MRC Brain Network Dynamics Unit, University of Oxford, Oxford X1 3TH, U.K.
Neural Comput. 2023 Aug 7;35(9):1481-1528. doi: 10.1162/neco_a_01601.
Understanding the effect of spike-timing-dependent plasticity (STDP) is key to elucidating how neural networks change over long timescales and to design interventions aimed at modulating such networks in neurological disorders. However, progress is restricted by the significant computational cost associated with simulating neural network models with STDP and by the lack of low-dimensional description that could provide analytical insights. Phase-difference-dependent plasticity (PDDP) rules approximate STDP in phase oscillator networks, which prescribe synaptic changes based on phase differences of neuron pairs rather than differences in spike timing. Here we construct mean-field approximations for phase oscillator networks with STDP to describe part of the phase space for this very high-dimensional system. We first show that single-harmonic PDDP rules can approximate a simple form of symmetric STDP, while multiharmonic rules are required to accurately approximate causal STDP. We then derive exact expressions for the evolution of the average PDDP coupling weight in terms of network synchrony. For adaptive networks of Kuramoto oscillators that form clusters, we formulate a family of low-dimensional descriptions based on the mean-field dynamics of each cluster and average coupling weights between and within clusters. Finally, we show that such a two-cluster mean-field model can be fitted to synthetic data to provide a low-dimensional approximation of a full adaptive network with symmetric STDP. Our framework represents a step toward a low-dimensional description of adaptive networks with STDP, and could for example inform the development of new therapies aimed at maximizing the long-lasting effects of brain stimulation.

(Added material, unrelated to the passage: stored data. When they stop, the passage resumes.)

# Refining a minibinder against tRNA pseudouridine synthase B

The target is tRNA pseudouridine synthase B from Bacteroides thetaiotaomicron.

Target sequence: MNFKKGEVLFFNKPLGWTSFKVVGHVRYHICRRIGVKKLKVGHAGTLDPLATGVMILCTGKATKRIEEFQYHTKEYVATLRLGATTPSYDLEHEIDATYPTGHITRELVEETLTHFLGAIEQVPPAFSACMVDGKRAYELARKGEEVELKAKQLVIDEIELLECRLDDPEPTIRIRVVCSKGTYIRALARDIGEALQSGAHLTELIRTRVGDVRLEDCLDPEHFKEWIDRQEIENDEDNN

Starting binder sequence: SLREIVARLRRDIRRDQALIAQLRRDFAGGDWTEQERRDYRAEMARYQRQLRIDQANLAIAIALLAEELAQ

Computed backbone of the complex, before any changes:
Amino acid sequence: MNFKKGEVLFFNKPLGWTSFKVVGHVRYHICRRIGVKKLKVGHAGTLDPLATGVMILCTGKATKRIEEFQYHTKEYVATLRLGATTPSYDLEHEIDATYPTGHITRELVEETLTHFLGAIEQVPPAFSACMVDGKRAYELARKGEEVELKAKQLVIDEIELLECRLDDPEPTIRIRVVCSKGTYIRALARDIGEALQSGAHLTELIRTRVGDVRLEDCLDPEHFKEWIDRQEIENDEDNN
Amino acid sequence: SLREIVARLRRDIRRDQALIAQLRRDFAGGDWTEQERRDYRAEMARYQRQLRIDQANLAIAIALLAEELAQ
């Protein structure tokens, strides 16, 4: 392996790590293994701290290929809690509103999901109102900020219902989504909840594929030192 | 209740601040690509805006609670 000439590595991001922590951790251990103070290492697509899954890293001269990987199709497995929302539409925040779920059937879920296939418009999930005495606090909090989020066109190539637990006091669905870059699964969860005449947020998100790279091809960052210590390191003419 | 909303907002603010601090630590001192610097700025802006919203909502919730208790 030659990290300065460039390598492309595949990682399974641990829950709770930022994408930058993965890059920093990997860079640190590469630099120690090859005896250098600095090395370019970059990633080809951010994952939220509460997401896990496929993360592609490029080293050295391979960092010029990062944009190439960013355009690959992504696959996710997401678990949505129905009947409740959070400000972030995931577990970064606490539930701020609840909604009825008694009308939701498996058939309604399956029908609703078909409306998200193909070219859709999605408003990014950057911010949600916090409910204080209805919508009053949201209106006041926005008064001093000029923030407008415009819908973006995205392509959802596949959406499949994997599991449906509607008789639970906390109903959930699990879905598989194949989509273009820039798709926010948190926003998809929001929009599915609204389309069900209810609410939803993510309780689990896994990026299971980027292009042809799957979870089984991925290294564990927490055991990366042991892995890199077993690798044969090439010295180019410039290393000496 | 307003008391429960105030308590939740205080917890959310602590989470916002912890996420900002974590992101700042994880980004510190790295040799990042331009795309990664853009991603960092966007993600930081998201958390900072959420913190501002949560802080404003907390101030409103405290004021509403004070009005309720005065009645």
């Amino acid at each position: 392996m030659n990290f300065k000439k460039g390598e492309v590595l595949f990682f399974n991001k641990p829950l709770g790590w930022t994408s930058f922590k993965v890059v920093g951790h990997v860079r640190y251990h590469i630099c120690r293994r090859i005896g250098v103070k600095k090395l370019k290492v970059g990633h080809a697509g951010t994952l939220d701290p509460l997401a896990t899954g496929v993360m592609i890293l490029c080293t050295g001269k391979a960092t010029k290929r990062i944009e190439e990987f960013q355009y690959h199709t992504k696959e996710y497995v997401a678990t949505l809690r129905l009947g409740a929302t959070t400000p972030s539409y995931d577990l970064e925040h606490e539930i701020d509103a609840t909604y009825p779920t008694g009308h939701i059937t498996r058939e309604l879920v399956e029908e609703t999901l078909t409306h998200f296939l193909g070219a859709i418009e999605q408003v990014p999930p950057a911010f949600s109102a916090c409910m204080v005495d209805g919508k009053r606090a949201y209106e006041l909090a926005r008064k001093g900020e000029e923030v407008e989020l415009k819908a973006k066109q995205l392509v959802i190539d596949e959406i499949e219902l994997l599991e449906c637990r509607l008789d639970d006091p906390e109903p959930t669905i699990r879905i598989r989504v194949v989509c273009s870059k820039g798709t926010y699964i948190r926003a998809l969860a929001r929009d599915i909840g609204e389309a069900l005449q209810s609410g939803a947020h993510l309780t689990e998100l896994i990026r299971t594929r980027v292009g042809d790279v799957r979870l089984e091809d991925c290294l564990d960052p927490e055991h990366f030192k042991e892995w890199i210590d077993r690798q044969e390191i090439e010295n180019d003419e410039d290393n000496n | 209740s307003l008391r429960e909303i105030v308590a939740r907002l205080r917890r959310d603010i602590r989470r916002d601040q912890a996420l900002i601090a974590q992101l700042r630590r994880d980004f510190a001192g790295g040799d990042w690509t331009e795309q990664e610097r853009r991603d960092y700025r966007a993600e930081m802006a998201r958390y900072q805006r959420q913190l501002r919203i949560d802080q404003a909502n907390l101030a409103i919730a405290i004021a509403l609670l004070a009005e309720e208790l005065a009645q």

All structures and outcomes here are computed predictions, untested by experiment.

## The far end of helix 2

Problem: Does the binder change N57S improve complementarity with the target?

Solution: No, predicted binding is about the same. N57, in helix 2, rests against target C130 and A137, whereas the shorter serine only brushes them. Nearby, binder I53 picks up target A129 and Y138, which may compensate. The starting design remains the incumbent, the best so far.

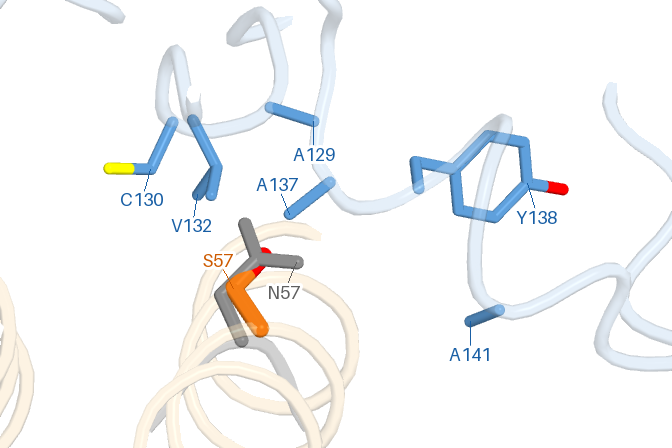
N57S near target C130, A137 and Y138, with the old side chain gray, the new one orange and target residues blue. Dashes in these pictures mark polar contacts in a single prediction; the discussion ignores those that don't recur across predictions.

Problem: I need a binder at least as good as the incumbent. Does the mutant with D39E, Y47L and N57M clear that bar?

理解尖峰时间依赖可塑性(STDP)的影响对于阐明神经网络如何在长时间尺度上发生变化以及设计旨在调节神经障碍中此类网络的干预措施至关重要。然而,进展受到与具有 STDP 的神经网络模型进行模拟相关的巨大计算成本的限制,并且缺乏可以提供分析见解的低维描述。相位差依赖可塑性(PDDP)规则在相位振荡器网络中近似 STDP,该规则根据神经元对的相位差而不是尖峰时间的差异来规定突触变化。在这里,我们构建了具有 STDP 的相位振荡器网络的平均场近似,以描述这个非常高维系统的部分相空间。我们首先表明,单谐波 PDDP 规则可以近似简单形式的对称 STDP,而多谐波规则则需要准确地近似因果 STDP。然后,我们推导出了平均 PDDP 耦合权重随网络同步的演化的精确表达式。对于形成簇的 Kuramoto 振荡器的自适应网络,我们基于每个簇的平均场动力学和簇间和簇内的平均耦合权重来制定一组低维描述。最后,我们表明,这种两簇平均场模型可以拟合合成数据,为具有对称 STDP 的全自适应网络提供低维近似。我们的框架代表了朝着具有 STDP 的自适应网络的低维描述迈出的一步,例如,可以为旨在最大化脑刺激的持久效果的新疗法的开发提供信息。